Option 2: Delete Snapshots Manually with Terminal
If you do not have a Time Machine drive, or you want to reclaim space immediately, you can delete snapshots by date:
- List all snapshots:
tmutil listlocalsnapshots / - Copy a snapshot name from the output, for example
com.apple.TimeMachine.2025-11-10-083000. - Delete it:
(use only the date-time portion, not the full name).tmutil deletelocalsnapshots 2025-11-10-083000 - Repeat for each snapshot you want to remove.
To delete all local snapshots at once:
for snap in $(tmutil listlocalsnapshotdates / | grep -E '^[0-9]'); do
tmutil deletelocalsnapshots "$snap"
done
Is this safe? Yes, with a caveat. Deleting local snapshots does not affect your full Time Machine backup on an external drive or Time Capsule — those remain intact. However, if your Mac is your only backup (no external drive, no Time Machine destination configured), deleting local snapshots removes your only point-in-time recovery option. Do not delete them if they are your sole safety net.
Option 3: Disable Time Machine Temporarily
Disabling Time Machine stops new local snapshots from being created, but it does not delete existing ones. It is rarely the right move unless you are intentionally opting out of backups.
How Disk Tools Usually Miss This
Most disk-usage apps — including the built-in Storage view — either roll snapshot space into "purgeable" or ignore it entirely. That means you can scan your Mac, account for every user-visible file, and still have 20 GB unexplained.

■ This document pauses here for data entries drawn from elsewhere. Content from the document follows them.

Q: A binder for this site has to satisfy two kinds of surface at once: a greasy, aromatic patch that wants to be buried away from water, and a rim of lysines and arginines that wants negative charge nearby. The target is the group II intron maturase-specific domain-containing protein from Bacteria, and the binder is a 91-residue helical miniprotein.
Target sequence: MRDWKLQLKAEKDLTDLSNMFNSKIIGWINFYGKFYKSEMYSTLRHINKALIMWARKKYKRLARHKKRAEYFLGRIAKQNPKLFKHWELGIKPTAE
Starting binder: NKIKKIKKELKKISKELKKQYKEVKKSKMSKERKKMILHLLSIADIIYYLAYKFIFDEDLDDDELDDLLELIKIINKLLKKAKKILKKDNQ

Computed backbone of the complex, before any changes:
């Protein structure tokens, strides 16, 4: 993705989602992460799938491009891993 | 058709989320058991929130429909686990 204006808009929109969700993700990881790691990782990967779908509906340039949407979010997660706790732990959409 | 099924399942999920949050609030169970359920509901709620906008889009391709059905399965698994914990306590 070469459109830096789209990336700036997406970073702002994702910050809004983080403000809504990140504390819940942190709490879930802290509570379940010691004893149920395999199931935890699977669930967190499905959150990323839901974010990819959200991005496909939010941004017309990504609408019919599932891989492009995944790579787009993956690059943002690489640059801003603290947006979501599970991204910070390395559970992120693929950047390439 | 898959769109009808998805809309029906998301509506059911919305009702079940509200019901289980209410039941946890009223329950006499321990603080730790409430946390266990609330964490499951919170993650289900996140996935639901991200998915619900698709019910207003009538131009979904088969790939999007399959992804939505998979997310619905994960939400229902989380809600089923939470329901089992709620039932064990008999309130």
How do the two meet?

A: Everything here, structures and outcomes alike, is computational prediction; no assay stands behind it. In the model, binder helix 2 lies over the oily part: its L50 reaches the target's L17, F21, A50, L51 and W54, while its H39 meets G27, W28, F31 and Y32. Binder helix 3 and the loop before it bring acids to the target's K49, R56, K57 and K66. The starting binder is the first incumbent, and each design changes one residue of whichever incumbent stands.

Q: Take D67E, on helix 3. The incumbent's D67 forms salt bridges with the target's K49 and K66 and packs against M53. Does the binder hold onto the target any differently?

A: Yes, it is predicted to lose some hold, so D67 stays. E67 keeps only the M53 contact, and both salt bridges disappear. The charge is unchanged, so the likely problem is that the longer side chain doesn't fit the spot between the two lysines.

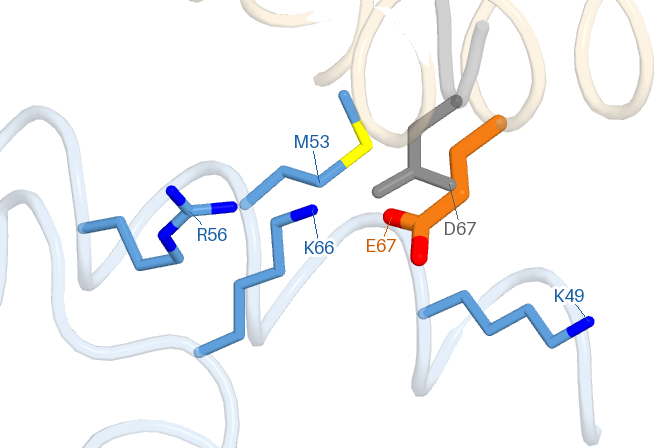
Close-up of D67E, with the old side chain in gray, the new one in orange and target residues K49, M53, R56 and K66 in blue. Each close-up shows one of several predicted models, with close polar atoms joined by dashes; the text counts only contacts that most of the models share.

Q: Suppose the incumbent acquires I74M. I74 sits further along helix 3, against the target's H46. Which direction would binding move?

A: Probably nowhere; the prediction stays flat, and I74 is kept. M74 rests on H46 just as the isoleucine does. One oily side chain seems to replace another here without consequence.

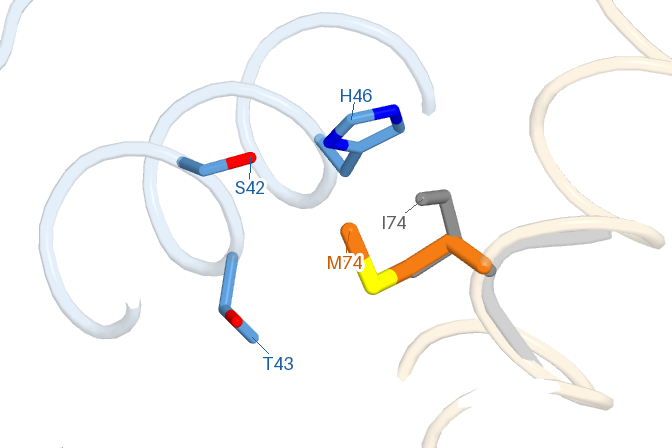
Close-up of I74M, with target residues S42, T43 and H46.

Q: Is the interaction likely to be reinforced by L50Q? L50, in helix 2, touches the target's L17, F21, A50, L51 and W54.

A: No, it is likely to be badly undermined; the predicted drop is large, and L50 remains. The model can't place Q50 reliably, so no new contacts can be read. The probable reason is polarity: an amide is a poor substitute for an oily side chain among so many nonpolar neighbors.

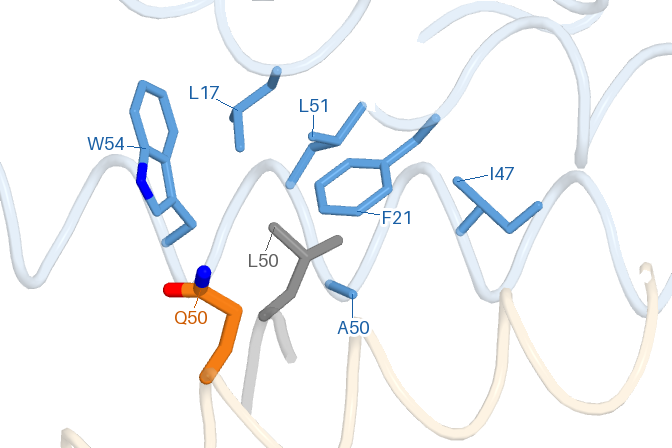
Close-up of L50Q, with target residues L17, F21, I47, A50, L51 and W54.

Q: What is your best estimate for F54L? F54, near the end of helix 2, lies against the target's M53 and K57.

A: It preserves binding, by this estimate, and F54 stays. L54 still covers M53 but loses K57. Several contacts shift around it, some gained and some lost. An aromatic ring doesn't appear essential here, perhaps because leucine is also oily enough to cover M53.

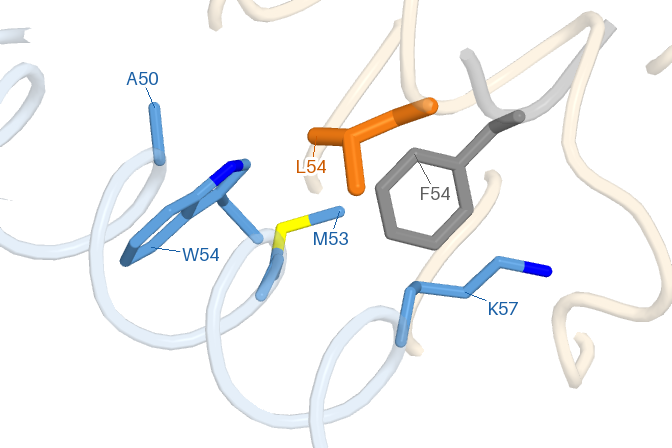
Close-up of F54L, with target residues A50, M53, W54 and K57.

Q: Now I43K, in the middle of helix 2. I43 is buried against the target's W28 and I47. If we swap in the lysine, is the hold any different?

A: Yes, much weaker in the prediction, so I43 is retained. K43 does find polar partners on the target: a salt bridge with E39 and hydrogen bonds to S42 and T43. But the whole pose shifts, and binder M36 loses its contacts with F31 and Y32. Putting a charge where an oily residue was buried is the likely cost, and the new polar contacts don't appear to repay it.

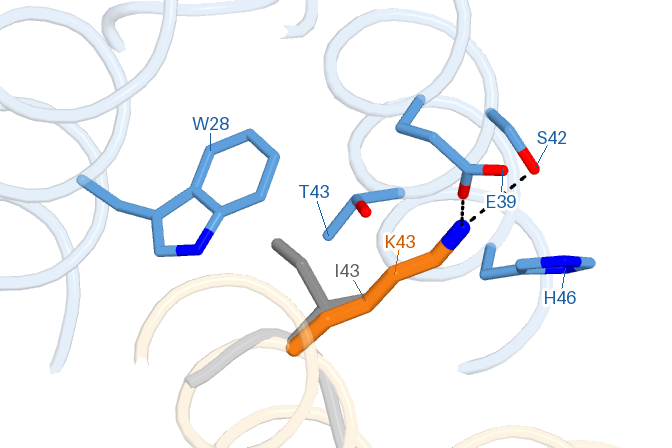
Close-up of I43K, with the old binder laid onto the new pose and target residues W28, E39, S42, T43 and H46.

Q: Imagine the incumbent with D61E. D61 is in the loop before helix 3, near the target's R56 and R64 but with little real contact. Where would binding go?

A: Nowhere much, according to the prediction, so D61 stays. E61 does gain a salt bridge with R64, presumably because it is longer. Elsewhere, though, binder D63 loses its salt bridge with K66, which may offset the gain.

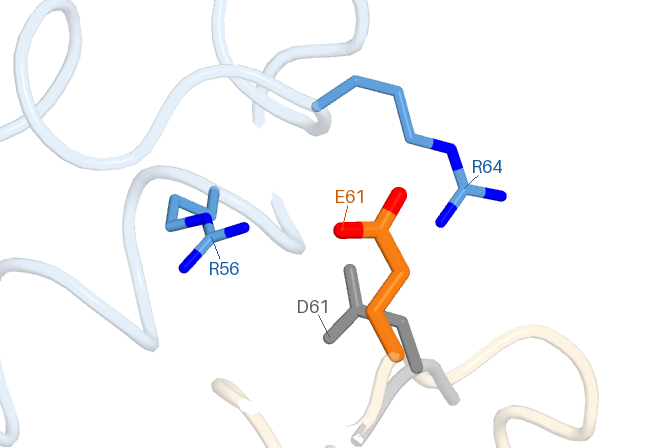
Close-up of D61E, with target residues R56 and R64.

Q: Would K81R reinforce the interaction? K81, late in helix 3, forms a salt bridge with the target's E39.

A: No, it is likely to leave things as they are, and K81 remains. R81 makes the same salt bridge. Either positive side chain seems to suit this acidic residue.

Crumb surfaces this category explicitly. When you run a scan, the System Data breakdown includes purgeable space with a clear label, so you can see whether snapshots are a meaningful contributor on your machine rather than guessing. If you want to explore further, the Visualize tab shows the whole-Mac disk map including categories that standard tools hide. You can download Crumb and run a free scan without any account or subscription.
Comparison: Ways to Reclaim Snapshot Space
| Method | Reclaims space? | Risk level | Notes |
|---|---|---|---|
| Complete a Time Machine backup | Yes (gradual) | None | Safest; requires backup drive |
tmutil deletelocalsnapshots |
Yes (immediate) | Low* | *Only risky if snapshots are your sole backup |
| Wait for macOS auto-purge | Yes (on demand) | None | Happens when an app requests space; not instant |
| Disable Time Machine | No | Low | Stops new snapshots; does not remove old ones |
| Restart Mac | Sometimes | None | macOS may purge snapshots during shutdown/boot |
Key Takeaways
- APFS local snapshots are created hourly by Time Machine and grow as your files change.

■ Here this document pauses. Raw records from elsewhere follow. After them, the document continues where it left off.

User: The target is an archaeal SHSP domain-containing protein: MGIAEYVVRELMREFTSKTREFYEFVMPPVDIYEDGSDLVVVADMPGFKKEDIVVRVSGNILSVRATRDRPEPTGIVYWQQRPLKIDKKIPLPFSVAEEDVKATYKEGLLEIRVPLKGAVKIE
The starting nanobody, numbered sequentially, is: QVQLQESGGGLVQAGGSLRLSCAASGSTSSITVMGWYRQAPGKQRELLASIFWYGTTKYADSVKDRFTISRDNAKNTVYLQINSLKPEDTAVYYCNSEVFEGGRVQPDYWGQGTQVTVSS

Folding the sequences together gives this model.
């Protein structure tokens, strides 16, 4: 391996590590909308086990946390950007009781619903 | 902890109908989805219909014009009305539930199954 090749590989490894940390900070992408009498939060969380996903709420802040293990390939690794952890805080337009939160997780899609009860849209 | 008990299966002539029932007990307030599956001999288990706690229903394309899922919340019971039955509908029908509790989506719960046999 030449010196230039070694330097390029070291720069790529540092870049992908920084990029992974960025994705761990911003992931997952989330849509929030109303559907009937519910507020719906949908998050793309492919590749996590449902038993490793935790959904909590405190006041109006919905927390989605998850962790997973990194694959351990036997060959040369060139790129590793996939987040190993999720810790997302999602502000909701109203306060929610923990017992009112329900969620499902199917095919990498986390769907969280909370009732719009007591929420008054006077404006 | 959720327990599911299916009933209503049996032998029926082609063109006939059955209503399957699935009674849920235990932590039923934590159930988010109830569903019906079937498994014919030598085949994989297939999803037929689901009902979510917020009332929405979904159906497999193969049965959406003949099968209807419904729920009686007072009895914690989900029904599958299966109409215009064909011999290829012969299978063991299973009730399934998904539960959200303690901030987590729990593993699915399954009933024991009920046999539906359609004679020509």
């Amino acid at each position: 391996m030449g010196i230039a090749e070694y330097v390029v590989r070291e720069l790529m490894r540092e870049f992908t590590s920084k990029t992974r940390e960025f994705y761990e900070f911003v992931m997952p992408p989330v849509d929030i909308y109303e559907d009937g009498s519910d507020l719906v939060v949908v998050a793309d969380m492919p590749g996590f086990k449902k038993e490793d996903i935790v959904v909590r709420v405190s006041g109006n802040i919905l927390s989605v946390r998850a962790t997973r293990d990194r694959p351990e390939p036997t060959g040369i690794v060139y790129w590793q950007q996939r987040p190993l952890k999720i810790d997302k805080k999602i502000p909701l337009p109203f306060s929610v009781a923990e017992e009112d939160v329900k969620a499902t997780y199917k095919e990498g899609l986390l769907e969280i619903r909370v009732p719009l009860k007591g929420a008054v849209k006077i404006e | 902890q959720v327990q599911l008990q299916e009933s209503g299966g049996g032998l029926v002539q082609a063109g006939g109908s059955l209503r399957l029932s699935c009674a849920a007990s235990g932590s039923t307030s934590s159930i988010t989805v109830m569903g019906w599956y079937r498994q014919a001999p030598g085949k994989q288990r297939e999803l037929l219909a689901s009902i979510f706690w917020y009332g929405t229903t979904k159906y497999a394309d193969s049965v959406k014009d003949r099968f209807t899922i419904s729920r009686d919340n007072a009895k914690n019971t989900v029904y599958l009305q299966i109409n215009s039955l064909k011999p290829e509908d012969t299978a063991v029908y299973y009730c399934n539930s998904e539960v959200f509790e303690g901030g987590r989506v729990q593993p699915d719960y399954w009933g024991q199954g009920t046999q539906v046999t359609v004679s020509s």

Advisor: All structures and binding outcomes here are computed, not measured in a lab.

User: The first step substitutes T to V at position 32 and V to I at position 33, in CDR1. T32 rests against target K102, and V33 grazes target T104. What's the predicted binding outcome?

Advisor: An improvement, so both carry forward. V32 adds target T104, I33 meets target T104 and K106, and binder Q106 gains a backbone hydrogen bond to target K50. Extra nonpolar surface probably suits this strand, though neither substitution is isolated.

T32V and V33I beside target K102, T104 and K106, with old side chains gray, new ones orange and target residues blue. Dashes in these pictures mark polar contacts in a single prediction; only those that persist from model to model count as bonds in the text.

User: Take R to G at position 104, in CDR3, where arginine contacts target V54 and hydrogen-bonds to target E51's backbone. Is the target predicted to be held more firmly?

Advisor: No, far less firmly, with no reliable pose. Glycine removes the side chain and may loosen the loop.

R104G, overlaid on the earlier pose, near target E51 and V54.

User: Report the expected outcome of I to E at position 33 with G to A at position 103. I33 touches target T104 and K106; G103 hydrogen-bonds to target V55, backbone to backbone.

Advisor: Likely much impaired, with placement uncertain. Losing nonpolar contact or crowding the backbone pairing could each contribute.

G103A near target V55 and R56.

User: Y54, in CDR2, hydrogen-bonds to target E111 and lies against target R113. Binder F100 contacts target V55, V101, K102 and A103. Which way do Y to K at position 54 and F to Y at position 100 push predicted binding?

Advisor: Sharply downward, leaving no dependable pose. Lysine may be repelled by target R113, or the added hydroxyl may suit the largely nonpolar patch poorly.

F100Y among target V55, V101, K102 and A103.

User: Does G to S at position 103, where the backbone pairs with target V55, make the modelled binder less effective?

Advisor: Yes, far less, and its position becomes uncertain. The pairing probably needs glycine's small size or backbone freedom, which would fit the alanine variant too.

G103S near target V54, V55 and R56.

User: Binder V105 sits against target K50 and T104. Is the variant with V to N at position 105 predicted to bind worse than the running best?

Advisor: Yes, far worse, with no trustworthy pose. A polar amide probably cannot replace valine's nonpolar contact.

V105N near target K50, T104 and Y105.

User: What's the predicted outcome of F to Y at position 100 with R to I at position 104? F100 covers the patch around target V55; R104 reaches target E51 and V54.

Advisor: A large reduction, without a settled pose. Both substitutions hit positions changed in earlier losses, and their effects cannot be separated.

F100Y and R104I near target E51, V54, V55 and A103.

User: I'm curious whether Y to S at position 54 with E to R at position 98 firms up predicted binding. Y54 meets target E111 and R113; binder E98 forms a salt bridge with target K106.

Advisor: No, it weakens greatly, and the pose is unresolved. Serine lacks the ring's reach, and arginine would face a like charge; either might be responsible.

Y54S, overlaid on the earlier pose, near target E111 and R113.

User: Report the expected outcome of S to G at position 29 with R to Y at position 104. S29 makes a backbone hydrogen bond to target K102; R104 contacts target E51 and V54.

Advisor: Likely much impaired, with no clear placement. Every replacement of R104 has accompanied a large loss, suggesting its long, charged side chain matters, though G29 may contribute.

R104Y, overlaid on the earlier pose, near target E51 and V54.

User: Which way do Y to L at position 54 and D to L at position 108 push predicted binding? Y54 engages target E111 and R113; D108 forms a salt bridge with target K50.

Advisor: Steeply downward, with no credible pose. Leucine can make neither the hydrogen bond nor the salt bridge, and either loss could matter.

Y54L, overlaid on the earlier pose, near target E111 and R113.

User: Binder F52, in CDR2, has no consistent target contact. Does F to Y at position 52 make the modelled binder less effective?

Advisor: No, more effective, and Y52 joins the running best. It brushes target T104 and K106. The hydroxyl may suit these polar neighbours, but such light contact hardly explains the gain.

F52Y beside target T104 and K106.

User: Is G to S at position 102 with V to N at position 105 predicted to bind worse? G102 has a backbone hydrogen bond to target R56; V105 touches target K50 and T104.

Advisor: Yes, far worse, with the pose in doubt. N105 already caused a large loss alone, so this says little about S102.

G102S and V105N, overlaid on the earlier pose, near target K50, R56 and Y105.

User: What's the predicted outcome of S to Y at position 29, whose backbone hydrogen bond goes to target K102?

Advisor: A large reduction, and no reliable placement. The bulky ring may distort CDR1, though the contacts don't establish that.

- They live in "purgeable" space, so macOS counts them as available in most views.
- Connecting your Time Machine drive and completing a backup is always the cleanest solution.
- Manual deletion with
tmutil deletelocalsnapshotsis safe as long as you have a real backup elsewhere. - Most disk-scanning tools do not surface snapshot size clearly — look for apps that break out purgeable categories explicitly.
Understanding where your disk space actually goes is the first step to managing it well. Local snapshots are not a bug — they are a genuinely useful safety feature — but they deserve a visible accounting, not a hidden line in a "purgeable" catch-all.